Excerpt from “A Weekend with Richard Wright


Excerpt from “A Weekend with Richard Wright”
PMLA 126, no. 3
Beb Vuyk
Translated by Keith Foulcher
May 2011


Originally published in the Dutch left-wing periodical Vrij Nederland as a two-part article titled “Weekeinde met Richard Wright” on November 19 and 26, 1960, Beb Vuyk’s essay offers an intimate account of African American writer Wright’s visit to Indonesia. One of the few written by a woman. Vuyk grew up in the Netherlands and went back to Indonesia in 1929 until she was forced to return to the Netherlands in 1957/8 as part of the “former Dutch people” who had Indonesian passports who left under threats of passport cancellation from Sukarno. While most accounts of the Afro-Asian conference in Bandung focus on the aspirational rhetorics of Third World international solidarity, Vuyk writes about a personal encounter with Wright. She narrates a series of exchanges between Indonesian intellectuals and Wright that evoke a sense of unease particularly about ideas of color and colonialism.
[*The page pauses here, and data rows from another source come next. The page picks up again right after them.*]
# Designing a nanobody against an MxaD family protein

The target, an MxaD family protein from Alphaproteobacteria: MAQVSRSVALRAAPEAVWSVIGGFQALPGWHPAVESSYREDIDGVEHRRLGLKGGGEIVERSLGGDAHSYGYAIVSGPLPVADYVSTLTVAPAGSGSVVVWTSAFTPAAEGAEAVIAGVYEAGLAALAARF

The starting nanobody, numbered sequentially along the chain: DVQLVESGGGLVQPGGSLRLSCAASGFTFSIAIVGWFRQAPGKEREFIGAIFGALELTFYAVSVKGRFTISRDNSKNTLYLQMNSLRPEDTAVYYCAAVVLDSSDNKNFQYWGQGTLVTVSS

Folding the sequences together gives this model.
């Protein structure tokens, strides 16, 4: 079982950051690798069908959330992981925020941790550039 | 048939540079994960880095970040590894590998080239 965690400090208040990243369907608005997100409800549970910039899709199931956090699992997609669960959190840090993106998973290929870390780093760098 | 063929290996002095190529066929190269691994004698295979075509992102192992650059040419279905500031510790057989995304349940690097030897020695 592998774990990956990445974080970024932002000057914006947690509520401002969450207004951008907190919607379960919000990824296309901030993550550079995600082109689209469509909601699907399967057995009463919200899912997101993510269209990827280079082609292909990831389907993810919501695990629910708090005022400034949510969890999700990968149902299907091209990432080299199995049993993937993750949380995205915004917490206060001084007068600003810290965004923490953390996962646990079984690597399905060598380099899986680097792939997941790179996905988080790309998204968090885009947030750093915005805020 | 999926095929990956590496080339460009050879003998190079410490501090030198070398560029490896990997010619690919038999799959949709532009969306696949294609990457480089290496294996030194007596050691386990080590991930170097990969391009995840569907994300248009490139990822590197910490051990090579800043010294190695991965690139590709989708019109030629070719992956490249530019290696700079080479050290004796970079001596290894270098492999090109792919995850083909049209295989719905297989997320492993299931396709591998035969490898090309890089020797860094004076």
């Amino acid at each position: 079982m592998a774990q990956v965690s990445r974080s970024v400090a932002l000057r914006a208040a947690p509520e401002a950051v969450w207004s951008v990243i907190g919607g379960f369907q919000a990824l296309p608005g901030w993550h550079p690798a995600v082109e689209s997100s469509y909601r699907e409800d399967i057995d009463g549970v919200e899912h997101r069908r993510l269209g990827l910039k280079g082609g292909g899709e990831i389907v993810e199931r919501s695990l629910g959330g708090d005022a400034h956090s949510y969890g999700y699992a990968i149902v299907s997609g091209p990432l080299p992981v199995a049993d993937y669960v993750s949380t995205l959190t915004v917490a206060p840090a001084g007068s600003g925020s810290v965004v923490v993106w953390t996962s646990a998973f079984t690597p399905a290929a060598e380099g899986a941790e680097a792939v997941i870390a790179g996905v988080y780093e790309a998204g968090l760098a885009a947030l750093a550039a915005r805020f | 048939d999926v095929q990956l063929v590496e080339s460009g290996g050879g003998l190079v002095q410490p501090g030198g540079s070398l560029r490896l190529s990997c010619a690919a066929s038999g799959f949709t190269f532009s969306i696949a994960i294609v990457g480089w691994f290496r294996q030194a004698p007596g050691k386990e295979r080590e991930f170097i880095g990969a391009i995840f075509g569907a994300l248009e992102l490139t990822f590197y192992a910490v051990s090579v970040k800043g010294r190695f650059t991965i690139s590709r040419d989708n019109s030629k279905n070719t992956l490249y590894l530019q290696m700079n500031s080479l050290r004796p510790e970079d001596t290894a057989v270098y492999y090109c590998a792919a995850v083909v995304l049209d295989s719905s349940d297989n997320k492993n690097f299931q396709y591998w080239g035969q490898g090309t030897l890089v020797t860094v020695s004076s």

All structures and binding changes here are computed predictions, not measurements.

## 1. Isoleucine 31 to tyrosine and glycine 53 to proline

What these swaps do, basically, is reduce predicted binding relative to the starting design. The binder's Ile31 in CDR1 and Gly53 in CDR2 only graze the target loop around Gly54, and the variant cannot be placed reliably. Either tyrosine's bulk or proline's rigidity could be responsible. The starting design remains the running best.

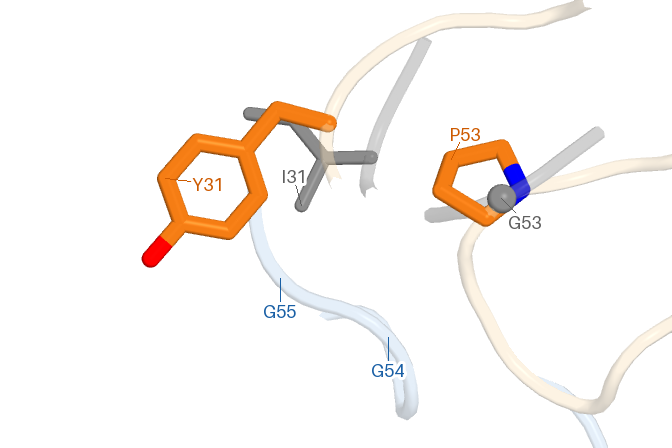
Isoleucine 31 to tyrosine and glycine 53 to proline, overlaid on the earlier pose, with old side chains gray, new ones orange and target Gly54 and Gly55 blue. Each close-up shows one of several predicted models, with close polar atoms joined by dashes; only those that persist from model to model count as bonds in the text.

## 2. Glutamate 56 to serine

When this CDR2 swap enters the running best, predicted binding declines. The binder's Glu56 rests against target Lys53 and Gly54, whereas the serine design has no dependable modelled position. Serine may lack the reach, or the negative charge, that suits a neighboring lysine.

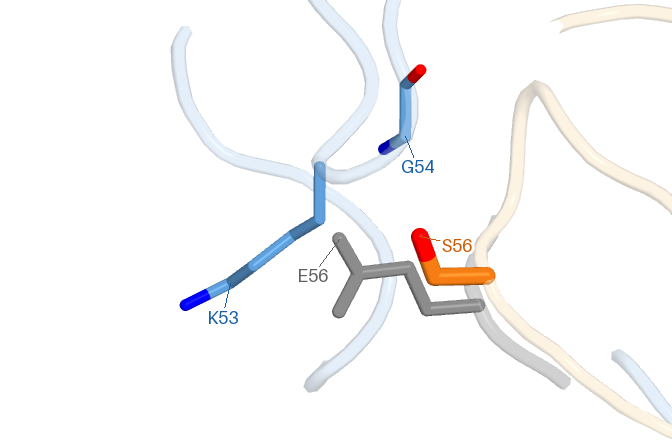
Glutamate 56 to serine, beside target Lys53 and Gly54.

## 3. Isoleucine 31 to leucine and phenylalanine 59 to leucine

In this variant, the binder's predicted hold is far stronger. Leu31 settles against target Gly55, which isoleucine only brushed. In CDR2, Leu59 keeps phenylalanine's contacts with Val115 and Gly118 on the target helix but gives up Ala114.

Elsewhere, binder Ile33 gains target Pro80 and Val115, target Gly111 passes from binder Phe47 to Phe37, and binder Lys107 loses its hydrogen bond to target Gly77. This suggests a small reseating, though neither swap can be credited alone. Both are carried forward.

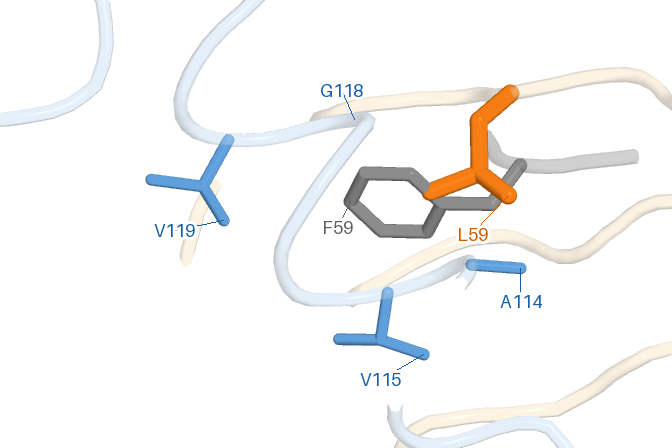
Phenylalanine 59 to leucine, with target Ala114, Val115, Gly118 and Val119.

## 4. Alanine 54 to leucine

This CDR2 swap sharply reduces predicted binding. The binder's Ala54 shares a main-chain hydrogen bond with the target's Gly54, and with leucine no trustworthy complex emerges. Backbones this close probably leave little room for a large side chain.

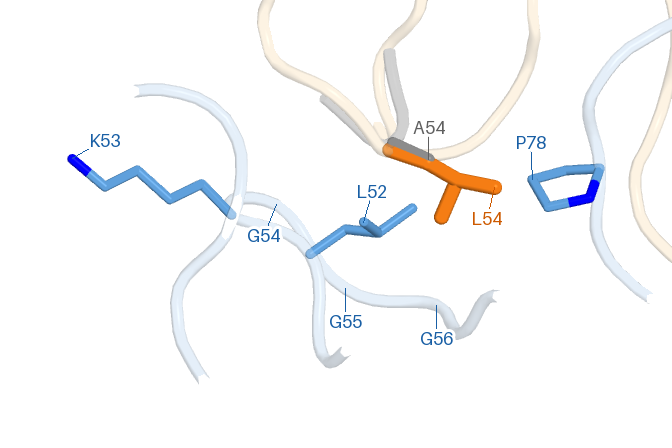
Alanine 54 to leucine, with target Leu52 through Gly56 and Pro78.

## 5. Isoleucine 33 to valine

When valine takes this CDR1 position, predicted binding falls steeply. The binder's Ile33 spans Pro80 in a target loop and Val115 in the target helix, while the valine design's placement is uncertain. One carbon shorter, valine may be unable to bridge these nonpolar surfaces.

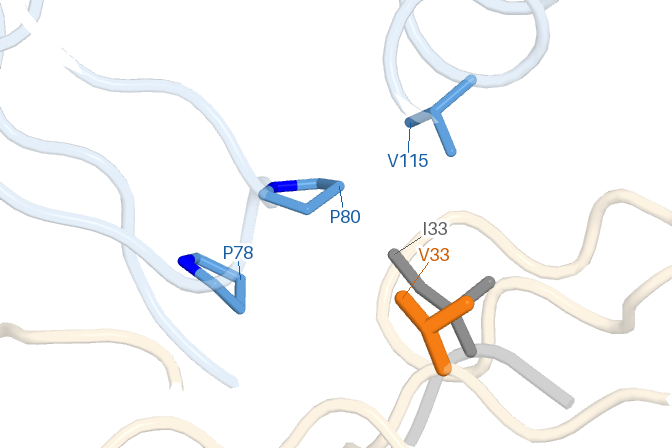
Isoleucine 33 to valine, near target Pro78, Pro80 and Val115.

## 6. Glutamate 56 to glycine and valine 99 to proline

While Wright sees in the discourse of color a surefooted source of solidarity, the group of Indonesian intellectuals identify “shared colonial past as a tie stronger than color.” What Vuyk’s essay captures is the complexity of the colonial experience outside what Wright would discern as “color curtain,” or what Vuyk describes as the writer’s “black-and-white view of the world.” The essay captures the limits of this racialism, especially in the context of Southeast Asia, wherein what becomes the simplistic monochrome of Wright’s worldview is refracted by a history of colonialism that knows no sympathy to color.